Best of all, Callum appeared to be fascinated by Chris. He asked question after question about the army, and actually took out a small notebook when they got started on the history of the machine gun.
‘Can you believe it? Gatling, the guy who was basically responsible for the machine gun mark two – after the Maxim, that is – genuinely thought he was saving lives. One soldier kills a hundred times more people, so you need a hundred times less soldiers. I mean, go figure.’
Tamsin watched them as they talked, feeling relieved that they had not, so far, approached the question of her history with Chris. Yet she was also feeling curiously excluded. She had been dreading conversation about Afghanistan or Iraq, two subjects on which she felt herself to be embarrassingly under-informed. But neither Chris nor Callum seemed interested in what she thought.
‘You think of bullets, you think of bangs, right?’ Chris was saying. ‘’S’nothing like that at all. More of a whipcrack sound, a sort of stinging, high-pitched whine, peeow, peeeow.’
He had his head dipped low as if he were actually in a trench, sheltering from rifle fire. Callum was leaning back in his chair, legs crossed at the ankle and hands behind his head, nodding slowly with an expression of shrewd attention on his face.
Finally, Callum left to go to the toilet and Tamsin took her chance.
‘Listen,’ she said, keeping her voice low. ‘I hope this doesn’t sound too crazy, but I haven’t actually told Callum that whole thing about how we met. It just seemed … I told him you used to date a friend of mine, years ago, and that I met you once or twice through her. Shit, this does sound crazy, doesn’t it?’

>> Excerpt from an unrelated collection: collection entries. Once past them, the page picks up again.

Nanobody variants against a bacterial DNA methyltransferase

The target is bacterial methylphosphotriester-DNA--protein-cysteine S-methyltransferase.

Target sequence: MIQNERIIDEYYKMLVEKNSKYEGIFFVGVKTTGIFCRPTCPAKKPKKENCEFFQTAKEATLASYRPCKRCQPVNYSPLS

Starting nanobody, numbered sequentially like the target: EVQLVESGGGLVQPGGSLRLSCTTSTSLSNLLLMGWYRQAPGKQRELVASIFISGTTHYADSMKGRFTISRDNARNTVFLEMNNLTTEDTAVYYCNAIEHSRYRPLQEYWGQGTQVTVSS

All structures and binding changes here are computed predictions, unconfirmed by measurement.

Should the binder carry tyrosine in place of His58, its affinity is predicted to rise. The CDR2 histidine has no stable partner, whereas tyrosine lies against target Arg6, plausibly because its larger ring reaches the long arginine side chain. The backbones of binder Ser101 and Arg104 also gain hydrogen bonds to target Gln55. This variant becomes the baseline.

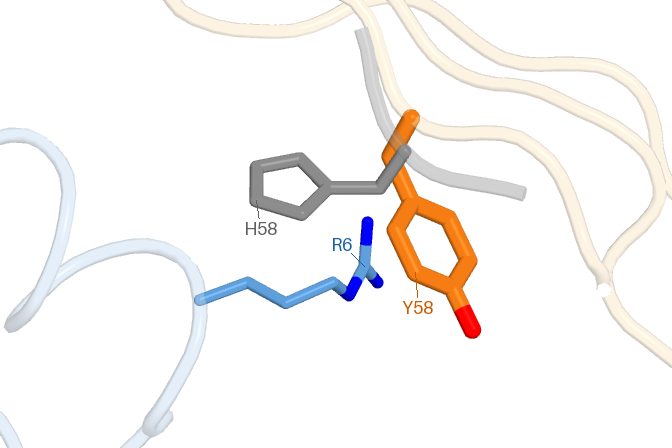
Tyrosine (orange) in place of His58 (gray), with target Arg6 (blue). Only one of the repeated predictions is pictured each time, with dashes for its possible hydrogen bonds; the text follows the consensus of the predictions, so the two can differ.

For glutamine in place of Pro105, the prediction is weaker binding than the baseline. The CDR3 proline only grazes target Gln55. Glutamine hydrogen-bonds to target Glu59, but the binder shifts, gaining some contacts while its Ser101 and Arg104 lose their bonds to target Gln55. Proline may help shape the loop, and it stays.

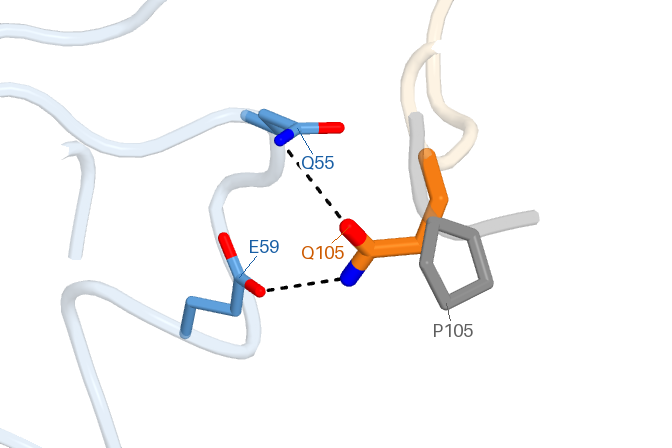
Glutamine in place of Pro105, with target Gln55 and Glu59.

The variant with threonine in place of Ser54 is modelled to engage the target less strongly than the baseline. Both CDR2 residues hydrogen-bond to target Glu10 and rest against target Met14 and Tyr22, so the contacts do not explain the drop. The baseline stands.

But to her surprise, Chris was immediately compliant, even grateful, for this alternative version of events. He didn’t appear to think it was odd that she hadn’t told Callum the real story of how they knew one another.

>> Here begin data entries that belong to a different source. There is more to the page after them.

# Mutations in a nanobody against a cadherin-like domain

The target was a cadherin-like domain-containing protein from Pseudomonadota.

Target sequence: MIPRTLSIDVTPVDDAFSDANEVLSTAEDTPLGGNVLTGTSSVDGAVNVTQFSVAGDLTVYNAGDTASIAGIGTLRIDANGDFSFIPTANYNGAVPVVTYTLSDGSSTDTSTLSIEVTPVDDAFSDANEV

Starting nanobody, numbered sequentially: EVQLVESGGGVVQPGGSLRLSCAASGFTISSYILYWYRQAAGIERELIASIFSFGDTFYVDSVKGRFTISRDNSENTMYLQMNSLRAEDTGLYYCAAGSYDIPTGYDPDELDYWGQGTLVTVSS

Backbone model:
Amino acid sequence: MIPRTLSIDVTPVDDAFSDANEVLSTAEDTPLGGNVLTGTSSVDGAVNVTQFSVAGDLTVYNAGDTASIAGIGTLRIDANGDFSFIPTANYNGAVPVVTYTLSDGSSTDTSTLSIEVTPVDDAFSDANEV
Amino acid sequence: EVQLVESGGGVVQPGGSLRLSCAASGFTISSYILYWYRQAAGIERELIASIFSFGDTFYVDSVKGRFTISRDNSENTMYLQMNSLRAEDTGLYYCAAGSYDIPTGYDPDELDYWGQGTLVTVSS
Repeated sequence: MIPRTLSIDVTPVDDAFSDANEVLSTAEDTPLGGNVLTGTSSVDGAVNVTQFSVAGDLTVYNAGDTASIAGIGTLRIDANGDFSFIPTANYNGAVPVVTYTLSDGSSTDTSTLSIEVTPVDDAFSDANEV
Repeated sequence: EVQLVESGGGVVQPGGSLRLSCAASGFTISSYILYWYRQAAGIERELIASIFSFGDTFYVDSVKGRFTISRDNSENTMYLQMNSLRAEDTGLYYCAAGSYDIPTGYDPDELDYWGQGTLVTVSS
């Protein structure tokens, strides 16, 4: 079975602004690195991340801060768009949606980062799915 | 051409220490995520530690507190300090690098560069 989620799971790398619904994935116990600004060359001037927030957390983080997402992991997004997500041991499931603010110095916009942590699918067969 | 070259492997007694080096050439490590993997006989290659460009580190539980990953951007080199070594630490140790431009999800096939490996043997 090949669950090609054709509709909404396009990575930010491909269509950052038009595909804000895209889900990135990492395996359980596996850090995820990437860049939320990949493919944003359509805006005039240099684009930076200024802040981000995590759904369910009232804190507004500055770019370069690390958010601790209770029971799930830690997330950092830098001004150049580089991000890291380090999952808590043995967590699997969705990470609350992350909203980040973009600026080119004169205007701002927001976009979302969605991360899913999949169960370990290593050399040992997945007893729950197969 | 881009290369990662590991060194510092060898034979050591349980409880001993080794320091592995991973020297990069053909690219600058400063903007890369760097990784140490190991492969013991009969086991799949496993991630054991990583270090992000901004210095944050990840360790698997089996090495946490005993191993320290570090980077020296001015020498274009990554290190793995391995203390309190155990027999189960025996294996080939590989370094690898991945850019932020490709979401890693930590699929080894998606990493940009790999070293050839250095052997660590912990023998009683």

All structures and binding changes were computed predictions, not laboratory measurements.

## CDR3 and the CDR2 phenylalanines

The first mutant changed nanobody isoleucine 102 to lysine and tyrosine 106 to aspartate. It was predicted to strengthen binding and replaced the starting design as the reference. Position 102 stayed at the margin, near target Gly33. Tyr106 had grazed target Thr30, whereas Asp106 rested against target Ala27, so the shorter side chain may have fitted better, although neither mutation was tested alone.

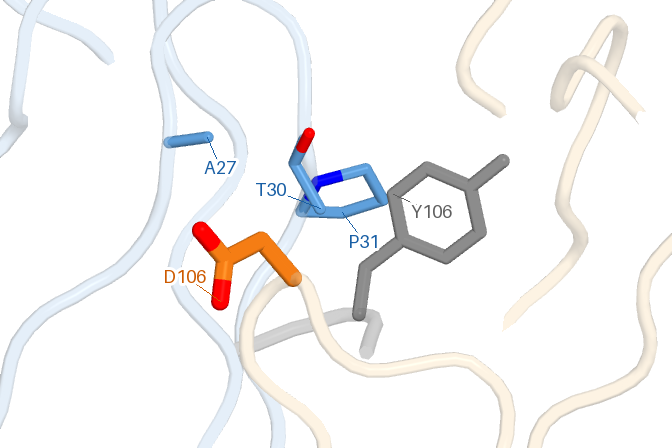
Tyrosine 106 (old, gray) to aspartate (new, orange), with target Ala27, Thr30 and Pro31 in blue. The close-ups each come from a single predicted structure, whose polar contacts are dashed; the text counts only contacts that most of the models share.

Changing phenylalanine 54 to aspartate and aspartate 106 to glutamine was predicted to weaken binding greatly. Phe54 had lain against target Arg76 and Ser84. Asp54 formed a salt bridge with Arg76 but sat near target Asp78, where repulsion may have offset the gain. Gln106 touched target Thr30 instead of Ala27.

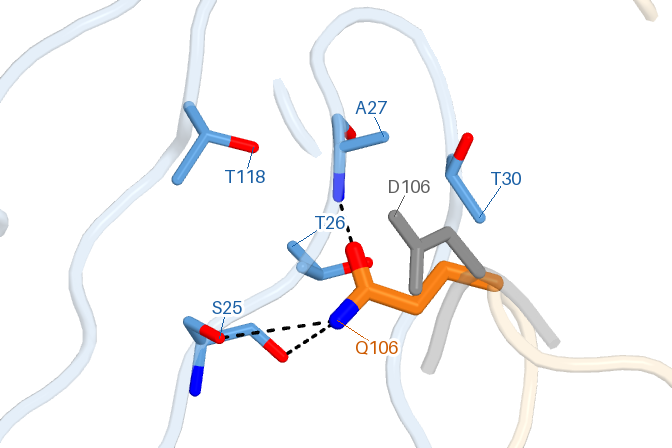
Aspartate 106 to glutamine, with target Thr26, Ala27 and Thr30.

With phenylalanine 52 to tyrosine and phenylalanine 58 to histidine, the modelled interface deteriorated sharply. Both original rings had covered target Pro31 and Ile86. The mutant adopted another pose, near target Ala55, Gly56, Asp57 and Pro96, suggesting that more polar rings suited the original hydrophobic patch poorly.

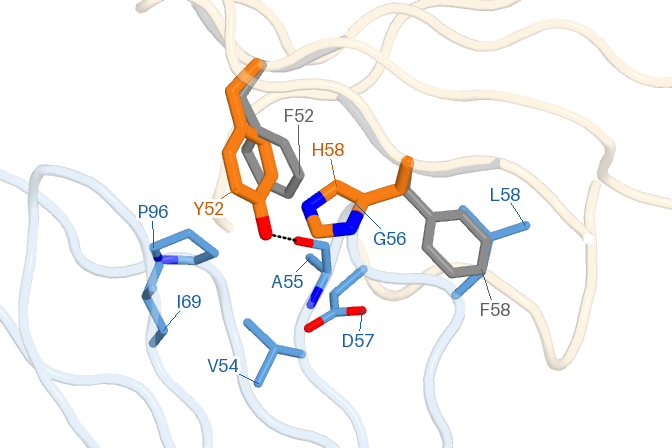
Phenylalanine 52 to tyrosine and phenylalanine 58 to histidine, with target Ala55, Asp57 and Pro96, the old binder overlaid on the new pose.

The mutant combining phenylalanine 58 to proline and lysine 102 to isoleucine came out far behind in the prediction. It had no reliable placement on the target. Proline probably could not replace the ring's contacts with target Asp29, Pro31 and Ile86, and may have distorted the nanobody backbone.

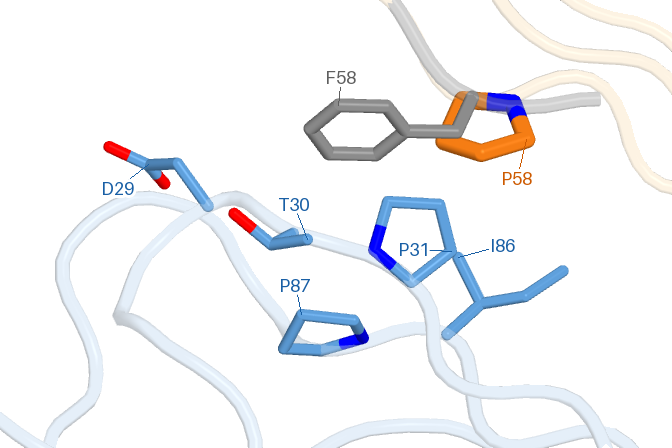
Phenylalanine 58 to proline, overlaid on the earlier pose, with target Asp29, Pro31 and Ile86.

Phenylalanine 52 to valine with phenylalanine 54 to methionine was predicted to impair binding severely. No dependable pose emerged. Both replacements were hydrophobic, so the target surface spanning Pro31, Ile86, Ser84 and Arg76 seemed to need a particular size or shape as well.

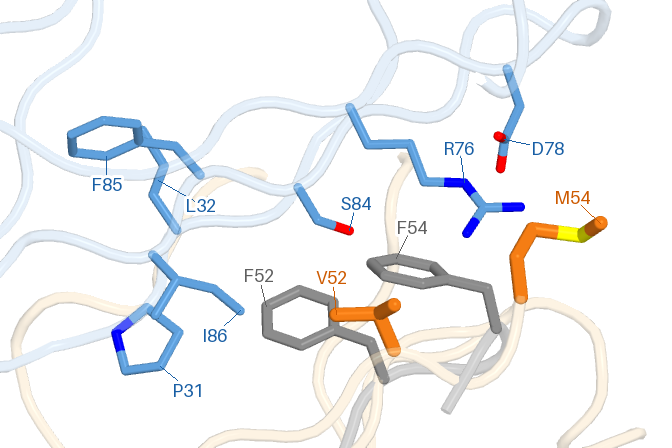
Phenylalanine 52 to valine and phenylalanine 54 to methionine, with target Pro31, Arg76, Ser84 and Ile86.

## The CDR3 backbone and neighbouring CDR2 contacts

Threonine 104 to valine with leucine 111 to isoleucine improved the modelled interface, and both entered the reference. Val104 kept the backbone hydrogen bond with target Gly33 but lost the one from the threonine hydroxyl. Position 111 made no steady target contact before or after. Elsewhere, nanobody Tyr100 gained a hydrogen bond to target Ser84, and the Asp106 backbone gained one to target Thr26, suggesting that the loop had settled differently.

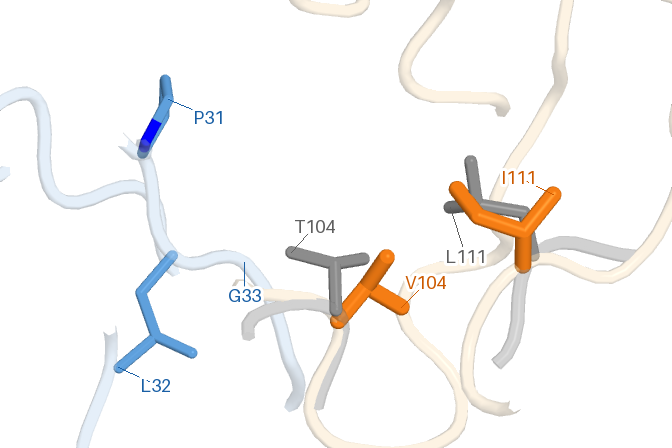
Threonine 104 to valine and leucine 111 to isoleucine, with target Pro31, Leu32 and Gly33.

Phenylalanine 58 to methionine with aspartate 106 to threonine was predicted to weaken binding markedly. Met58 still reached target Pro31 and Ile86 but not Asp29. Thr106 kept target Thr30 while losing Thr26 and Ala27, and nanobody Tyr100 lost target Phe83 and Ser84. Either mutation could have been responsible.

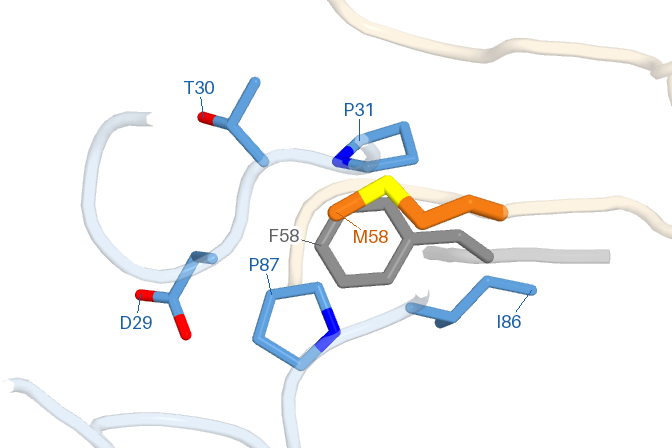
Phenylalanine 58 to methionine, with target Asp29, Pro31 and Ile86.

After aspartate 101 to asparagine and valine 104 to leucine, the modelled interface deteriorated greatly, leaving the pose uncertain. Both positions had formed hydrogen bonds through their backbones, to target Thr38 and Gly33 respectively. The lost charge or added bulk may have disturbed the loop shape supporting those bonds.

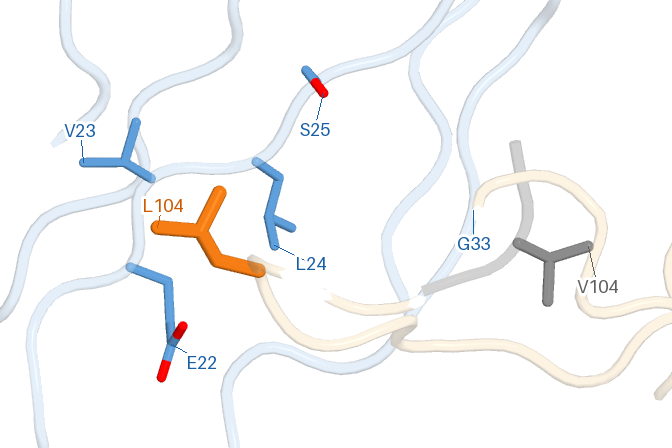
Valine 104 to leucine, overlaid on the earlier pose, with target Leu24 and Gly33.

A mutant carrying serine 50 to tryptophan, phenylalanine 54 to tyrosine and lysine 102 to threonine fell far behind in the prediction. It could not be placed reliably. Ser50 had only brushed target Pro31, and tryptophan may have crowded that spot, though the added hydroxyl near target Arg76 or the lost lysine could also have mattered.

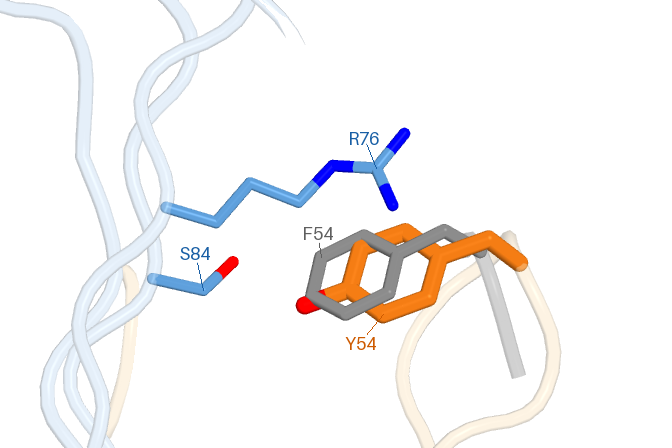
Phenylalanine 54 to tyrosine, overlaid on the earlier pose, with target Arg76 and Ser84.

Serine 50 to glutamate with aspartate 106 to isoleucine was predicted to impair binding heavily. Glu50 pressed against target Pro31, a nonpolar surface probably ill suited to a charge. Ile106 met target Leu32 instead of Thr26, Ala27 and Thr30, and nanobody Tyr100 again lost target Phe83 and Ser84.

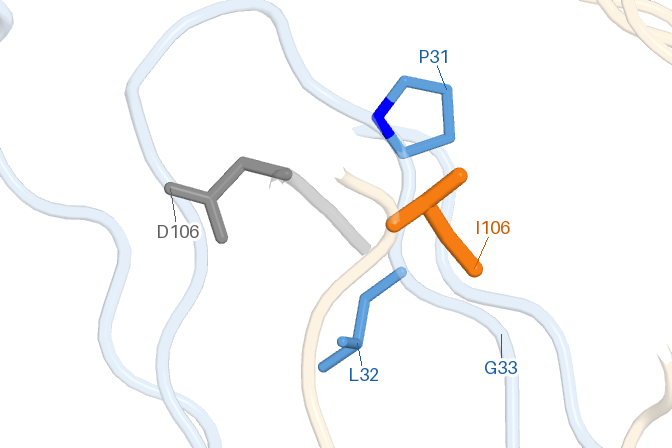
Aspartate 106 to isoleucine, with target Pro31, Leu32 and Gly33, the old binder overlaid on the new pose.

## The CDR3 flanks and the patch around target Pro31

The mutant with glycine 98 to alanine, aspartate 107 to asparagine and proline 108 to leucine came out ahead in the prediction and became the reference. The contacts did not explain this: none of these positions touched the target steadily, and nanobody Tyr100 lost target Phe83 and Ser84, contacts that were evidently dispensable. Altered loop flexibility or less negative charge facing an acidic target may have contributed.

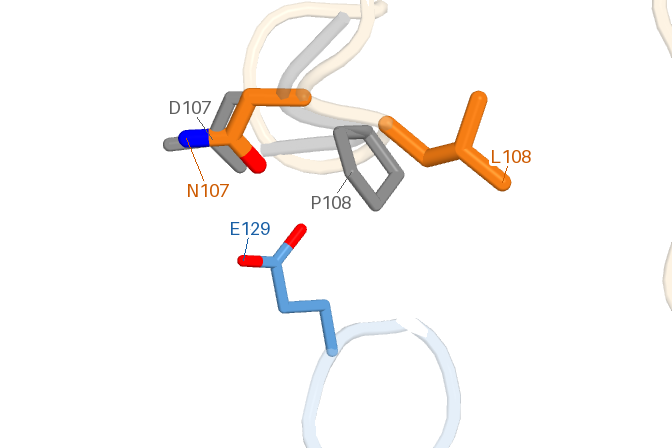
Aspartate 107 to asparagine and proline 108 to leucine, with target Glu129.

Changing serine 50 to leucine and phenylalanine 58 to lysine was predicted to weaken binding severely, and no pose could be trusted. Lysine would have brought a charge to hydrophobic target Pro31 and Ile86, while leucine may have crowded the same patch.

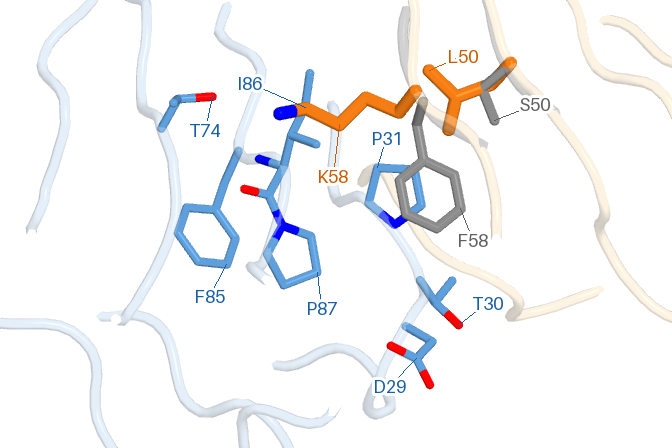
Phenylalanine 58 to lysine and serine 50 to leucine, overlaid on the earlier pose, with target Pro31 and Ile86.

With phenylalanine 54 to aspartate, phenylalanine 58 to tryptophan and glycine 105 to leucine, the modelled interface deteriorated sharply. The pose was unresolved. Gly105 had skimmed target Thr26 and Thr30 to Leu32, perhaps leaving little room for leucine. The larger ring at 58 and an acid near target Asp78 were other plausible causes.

‘God no, of course, that’s much better,’ he said. ‘We met through your friend, perfect. Thanks. Seriously, thanks.’ He sounded relieved.
(Chris was embarrassed: by what he now perceived as unforgivable cowardice that day on the tube. It didn’t look too hot for Second Lieutenant Kimura to be running away from a suitcase. Tamsin’s lie allowed him to save face. Was she just as ashamed, he wondered? Or was it something else she was hiding from Callum? Even as he rejected this interpretation as absurd, he found himself feeling faintly, pleasantly hopeful.)
They finished the meal with port and Stilton. It had been a boozy evening. Halfway through his second glass of port, Chris became almost tearful.
‘People, they ask me, they ask me all the time why I joined the army. I wish I could show them this, all this.’ He flung his arms open to indicate the room. ‘This is my answer. People like you two, all this decency, and culture – this is exactly what I’m fighting for. We’re fighting the bastards who’ll throw acid in the eyes of schoolgirls so that this, this paradise – because, for all its faults, the UK really is paradise – this paradise that allows people like you guys to just be, to do your thing…’ He raised his glass in a reverent toast. ‘I wish you all the best. I really do.’
Callum reached over to plunge the coffee, hiding a smile at the younger man’s emotion.
Later, at the door, Chris kissed Tamsin on both cheeks, then pulled Callum into a backslapping hug. ‘Great evening. Pukka scran.’
Callum laughed. ‘Pleasure. Like I say, you’re welcome any time.’